**Your goal:**
For the records below, give the count of lines holding the word "from" and nothing more.

** Opening Data extract block **

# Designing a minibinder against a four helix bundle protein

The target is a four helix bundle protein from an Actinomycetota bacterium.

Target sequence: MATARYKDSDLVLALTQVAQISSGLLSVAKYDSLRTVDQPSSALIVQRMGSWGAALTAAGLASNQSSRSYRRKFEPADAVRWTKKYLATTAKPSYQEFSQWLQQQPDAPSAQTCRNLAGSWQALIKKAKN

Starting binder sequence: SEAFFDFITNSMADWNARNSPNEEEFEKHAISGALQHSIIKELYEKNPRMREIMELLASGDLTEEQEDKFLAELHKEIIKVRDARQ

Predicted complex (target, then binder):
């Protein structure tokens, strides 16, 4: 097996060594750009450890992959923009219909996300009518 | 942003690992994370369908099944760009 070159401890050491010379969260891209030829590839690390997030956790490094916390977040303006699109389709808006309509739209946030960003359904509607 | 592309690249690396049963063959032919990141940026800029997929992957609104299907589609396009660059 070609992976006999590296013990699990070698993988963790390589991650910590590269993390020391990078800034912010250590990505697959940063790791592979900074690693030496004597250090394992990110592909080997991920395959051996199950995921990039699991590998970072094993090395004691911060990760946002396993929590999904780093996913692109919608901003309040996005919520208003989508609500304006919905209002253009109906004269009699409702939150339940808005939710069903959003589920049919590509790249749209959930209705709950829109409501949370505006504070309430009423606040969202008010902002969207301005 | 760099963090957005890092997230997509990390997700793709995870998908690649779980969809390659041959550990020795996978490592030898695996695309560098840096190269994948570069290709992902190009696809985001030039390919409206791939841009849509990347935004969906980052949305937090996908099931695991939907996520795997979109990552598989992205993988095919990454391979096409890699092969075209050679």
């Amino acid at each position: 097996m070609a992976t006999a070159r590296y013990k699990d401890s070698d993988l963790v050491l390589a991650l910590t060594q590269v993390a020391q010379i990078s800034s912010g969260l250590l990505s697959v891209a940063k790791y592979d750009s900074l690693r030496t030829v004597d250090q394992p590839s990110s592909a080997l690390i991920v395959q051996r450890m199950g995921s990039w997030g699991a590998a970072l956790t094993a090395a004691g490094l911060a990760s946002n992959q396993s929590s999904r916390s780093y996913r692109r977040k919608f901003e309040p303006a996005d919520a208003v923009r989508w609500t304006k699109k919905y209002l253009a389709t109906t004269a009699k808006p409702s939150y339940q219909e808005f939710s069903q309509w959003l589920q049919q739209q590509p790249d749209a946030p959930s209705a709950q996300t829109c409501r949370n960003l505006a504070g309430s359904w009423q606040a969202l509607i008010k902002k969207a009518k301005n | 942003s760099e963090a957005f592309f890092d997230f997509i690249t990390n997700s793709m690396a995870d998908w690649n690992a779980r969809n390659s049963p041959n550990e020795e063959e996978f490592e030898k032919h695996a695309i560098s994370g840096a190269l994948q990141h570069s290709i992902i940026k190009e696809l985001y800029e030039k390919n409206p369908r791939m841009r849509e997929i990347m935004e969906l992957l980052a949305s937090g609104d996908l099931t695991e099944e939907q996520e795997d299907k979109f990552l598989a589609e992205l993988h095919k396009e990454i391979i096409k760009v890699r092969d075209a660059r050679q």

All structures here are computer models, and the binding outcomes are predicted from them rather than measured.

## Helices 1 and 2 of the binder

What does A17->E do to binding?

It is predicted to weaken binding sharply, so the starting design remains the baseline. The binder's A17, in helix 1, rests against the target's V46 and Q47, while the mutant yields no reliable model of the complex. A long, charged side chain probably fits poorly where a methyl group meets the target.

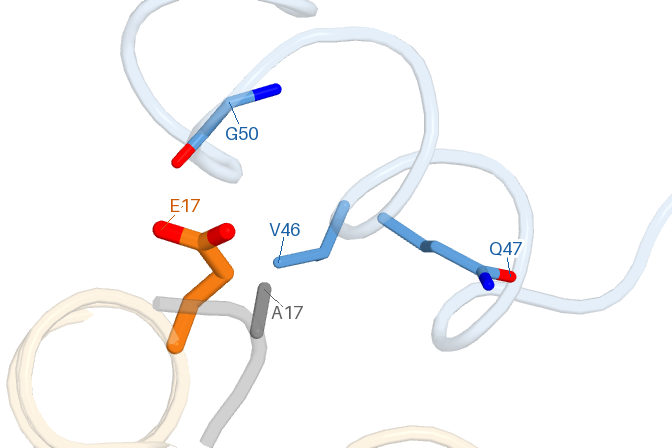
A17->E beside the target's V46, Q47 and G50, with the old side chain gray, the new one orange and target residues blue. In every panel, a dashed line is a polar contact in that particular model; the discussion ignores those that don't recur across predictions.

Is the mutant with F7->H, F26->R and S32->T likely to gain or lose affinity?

** Closing Data extract block **

**Solution for this problem:**
2